* **Your objective**
From the records, pick out and copy each line containing "hydroxyl".
(Information begins)
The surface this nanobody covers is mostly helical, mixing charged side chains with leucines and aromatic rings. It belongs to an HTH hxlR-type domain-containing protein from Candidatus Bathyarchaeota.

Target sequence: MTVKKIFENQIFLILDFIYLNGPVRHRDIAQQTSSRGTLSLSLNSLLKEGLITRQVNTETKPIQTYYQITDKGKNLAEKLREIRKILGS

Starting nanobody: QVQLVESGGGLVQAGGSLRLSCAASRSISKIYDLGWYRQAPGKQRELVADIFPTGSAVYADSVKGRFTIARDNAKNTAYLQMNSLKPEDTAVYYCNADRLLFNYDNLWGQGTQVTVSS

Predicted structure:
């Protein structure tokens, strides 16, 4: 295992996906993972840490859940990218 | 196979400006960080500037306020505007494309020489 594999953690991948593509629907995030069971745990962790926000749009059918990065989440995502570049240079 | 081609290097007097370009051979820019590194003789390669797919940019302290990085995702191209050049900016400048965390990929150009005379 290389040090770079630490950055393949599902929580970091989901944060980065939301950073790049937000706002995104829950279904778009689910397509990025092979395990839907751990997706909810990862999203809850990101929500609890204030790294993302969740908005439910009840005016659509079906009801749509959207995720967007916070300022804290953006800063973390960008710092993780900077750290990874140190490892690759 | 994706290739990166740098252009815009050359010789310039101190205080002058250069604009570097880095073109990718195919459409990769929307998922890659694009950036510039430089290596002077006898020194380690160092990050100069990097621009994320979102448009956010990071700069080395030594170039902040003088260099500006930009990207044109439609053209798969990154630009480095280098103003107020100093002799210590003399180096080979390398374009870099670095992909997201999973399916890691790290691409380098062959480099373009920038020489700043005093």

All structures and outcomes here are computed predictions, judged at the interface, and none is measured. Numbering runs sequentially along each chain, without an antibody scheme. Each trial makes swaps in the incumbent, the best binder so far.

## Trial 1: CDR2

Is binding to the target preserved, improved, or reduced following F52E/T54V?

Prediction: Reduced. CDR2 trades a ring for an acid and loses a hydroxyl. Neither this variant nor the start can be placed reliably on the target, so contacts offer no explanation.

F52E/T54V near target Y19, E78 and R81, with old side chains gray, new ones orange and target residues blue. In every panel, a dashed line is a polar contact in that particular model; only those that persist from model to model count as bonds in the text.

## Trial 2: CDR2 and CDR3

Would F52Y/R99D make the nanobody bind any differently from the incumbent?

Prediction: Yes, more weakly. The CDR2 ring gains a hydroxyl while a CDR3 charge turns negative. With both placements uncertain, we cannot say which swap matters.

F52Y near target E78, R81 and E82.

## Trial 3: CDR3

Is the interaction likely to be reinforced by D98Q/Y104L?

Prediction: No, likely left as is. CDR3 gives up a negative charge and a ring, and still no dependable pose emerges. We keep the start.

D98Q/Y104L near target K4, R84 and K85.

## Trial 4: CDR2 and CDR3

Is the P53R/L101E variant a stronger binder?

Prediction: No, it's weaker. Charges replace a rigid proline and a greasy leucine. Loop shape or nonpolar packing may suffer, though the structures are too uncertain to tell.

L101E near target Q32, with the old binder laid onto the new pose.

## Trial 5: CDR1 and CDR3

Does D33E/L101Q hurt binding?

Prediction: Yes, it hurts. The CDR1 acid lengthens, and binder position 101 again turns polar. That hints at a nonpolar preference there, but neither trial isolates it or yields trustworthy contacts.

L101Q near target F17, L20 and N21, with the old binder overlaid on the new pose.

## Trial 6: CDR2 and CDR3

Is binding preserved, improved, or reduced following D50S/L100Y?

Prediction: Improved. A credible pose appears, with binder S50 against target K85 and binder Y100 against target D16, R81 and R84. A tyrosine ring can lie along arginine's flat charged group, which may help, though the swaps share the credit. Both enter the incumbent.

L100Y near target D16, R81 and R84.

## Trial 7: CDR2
(Information ends)
* **Answer section**
Prediction: Reduced. CDR2 trades a ring for an acid and loses a hydroxyl. Neither this variant nor the start can be placed reliably on the target, so contacts offer no explanation.
Prediction: Yes, more weakly. The CDR2 ring gains a hydroxyl while a CDR3 charge turns negative. With both placements uncertain, we cannot say which swap matters.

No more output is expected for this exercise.